- [MATERIAL PROVIDED]
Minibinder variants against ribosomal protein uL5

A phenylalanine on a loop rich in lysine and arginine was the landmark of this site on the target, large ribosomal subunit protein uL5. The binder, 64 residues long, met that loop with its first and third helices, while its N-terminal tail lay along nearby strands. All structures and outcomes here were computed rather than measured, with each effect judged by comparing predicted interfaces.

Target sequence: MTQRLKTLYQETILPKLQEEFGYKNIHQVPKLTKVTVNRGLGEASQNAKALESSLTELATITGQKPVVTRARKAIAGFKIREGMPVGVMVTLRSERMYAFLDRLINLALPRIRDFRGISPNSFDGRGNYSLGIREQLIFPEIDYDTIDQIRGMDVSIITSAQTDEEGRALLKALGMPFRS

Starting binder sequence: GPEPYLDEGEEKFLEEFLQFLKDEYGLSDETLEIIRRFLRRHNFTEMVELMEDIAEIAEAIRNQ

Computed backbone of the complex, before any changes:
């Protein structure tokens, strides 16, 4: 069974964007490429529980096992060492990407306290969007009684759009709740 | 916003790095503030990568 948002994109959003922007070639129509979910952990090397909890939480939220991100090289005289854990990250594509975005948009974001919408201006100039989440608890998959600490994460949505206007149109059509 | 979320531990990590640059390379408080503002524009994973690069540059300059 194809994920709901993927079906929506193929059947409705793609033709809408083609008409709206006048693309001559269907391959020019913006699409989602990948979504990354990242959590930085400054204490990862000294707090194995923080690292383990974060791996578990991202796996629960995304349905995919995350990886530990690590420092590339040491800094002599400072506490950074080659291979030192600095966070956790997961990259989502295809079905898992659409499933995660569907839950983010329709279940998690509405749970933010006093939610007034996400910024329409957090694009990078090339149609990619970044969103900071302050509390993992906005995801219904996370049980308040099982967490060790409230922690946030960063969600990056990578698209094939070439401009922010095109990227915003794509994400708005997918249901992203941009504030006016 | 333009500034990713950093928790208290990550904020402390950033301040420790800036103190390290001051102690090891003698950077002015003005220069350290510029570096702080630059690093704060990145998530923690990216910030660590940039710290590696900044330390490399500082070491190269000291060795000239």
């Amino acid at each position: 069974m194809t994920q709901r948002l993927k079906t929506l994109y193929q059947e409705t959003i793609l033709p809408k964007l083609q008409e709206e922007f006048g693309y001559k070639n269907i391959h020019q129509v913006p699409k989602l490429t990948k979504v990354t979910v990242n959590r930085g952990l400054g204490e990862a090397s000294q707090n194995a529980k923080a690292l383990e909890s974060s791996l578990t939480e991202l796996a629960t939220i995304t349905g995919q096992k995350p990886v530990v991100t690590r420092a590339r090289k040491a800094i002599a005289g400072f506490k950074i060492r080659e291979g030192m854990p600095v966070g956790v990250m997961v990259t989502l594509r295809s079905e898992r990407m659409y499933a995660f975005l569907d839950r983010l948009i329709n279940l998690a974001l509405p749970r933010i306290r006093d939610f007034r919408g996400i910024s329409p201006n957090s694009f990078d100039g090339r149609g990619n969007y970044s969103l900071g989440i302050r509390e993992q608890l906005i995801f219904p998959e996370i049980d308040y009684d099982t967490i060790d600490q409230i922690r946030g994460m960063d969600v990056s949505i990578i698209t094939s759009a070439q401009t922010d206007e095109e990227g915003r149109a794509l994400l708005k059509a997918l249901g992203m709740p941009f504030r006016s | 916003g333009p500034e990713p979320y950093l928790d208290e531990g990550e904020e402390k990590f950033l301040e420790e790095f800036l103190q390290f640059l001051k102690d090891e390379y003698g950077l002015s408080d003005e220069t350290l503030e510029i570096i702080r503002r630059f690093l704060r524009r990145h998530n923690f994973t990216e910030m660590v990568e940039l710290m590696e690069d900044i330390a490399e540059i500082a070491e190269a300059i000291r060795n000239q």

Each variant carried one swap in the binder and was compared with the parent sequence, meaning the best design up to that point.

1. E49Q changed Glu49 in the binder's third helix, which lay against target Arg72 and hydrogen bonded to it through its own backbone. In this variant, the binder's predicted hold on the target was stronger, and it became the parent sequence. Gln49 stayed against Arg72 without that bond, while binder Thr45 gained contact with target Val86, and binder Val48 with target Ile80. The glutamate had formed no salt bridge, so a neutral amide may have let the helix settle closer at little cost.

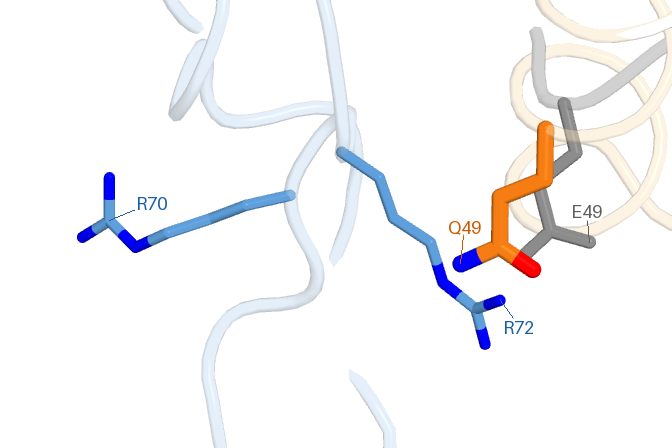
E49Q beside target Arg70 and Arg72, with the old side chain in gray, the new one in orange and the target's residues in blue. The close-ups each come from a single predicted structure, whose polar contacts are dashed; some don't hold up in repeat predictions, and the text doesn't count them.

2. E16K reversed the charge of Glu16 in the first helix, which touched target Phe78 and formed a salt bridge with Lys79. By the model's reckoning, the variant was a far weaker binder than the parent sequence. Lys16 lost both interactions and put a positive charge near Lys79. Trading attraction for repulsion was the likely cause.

- [TASK STATEMENT]
Since the pictures don't belong in the copy, copy only the rest of the entries above exactly.

- [ANSWER BELOW]
Minibinder variants against ribosomal protein uL5

A phenylalanine on a loop rich in lysine and arginine was the landmark of this site on the target, large ribosomal subunit protein uL5. The binder, 64 residues long, met that loop with its first and third helices, while its N-terminal tail lay along nearby strands. All structures and outcomes here were computed rather than measured, with each effect judged by comparing predicted interfaces.

Target sequence: MTQRLKTLYQETILPKLQEEFGYKNIHQVPKLTKVTVNRGLGEASQNAKALESSLTELATITGQKPVVTRARKAIAGFKIREGMPVGVMVTLRSERMYAFLDRLINLALPRIRDFRGISPNSFDGRGNYSLGIREQLIFPEIDYDTIDQIRGMDVSIITSAQTDEEGRALLKALGMPFRS

Starting binder sequence: GPEPYLDEGEEKFLEEFLQFLKDEYGLSDETLEIIRRFLRRHNFTEMVELMEDIAEIAEAIRNQ

Computed backbone of the complex, before any changes:
């Protein structure tokens, strides 16, 4: 069974964007490429529980096992060492990407306290969007009684759009709740 | 916003790095503030990568 948002994109959003922007070639129509979910952990090397909890939480939220991100090289005289854990990250594509975005948009974001919408201006100039989440608890998959600490994460949505206007149109059509 | 979320531990990590640059390379408080503002524009994973690069540059300059 194809994920709901993927079906929506193929059947409705793609033709809408083609008409709206006048693309001559269907391959020019913006699409989602990948979504990354990242959590930085400054204490990862000294707090194995923080690292383990974060791996578990991202796996629960995304349905995919995350990886530990690590420092590339040491800094002599400072506490950074080659291979030192600095966070956790997961990259989502295809079905898992659409499933995660569907839950983010329709279940998690509405749970933010006093939610007034996400910024329409957090694009990078090339149609990619970044969103900071302050509390993992906005995801219904996370049980308040099982967490060790409230922690946030960063969600990056990578698209094939070439401009922010095109990227915003794509994400708005997918249901992203941009504030006016 | 333009500034990713950093928790208290990550904020402390950033301040420790800036103190390290001051102690090891003698950077002015003005220069350290510029570096702080630059690093704060990145998530923690990216910030660590940039710290590696900044330390490399500082070491190269000291060795000239």
């Amino acid at each position: 069974m194809t994920q709901r948002l993927k079906t929506l994109y193929q059947e409705t959003i793609l033709p809408k964007l083609q008409e709206e922007f006048g693309y001559k070639n269907i391959h020019q129509v913006p699409k989602l490429t990948k979504v990354t979910v990242n959590r930085g952990l400054g204490e990862a090397s000294q707090n194995a529980k923080a690292l383990e909890s974060s791996l578990t939480e991202l796996a629960t939220i995304t349905g995919q096992k995350p990886v530990v991100t690590r420092a590339r090289k040491a800094i002599a005289g400072f506490k950074i060492r080659e291979g030192m854990p600095v966070g956790v990250m997961v990259t989502l594509r295809s079905e898992r990407m659409y499933a995660f975005l569907d839950r983010l948009i329709n279940l998690a974001l509405p749970r933010i306290r006093d939610f007034r919408g996400i910024s329409p201006n957090s694009f990078d100039g090339r149609g990619n969007y970044s969103l900071g989440i302050r509390e993992q608890l906005i995801f219904p998959e996370i049980d308040y009684d099982t967490i060790d600490q409230i922690r946030g994460m960063d969600v990056s949505i990578i698209t094939s759009a070439q401009t922010d206007e095109e990227g915003r149109a794509l994400l708005k059509a997918l249901g992203m709740p941009f504030r006016s | 916003g333009p500034e990713p979320y950093l928790d208290e531990g990550e904020e402390k990590f950033l301040e420790e790095f800036l103190q390290f640059l001051k102690d090891e390379y003698g950077l002015s408080d003005e220069t350290l503030e510029i570096i702080r503002r630059f690093l704060r524009r990145h998530n923690f994973t990216e910030m660590v990568e940039l710290m590696e690069d900044i330390a490399e540059i500082a070491e190269a300059i000291r060795n000239q």

Each variant carried one swap in the binder and was compared with the parent sequence, meaning the best design up to that point.

1. E49Q changed Glu49 in the binder's third helix, which lay against target Arg72 and hydrogen bonded to it through its own backbone. In this variant, the binder's predicted hold on the target was stronger, and it became the parent sequence. Gln49 stayed against Arg72 without that bond, while binder Thr45 gained contact with target Val86, and binder Val48 with target Ile80. The glutamate had formed no salt bridge, so a neutral amide may have let the helix settle closer at little cost.

E49Q beside target Arg70 and Arg72, with the old side chain in gray, the new one in orange and the target's residues in blue. The close-ups each come from a single predicted structure, whose polar contacts are dashed; some don't hold up in repeat predictions, and the text doesn't count them.

2. E16K reversed the charge of Glu16 in the first helix, which touched target Phe78 and formed a salt bridge with Lys79. By the model's reckoning, the variant was a far weaker binder than the parent sequence. Lys16 lost both interactions and put a positive charge near Lys79. Trading attraction for repulsion was the likely cause.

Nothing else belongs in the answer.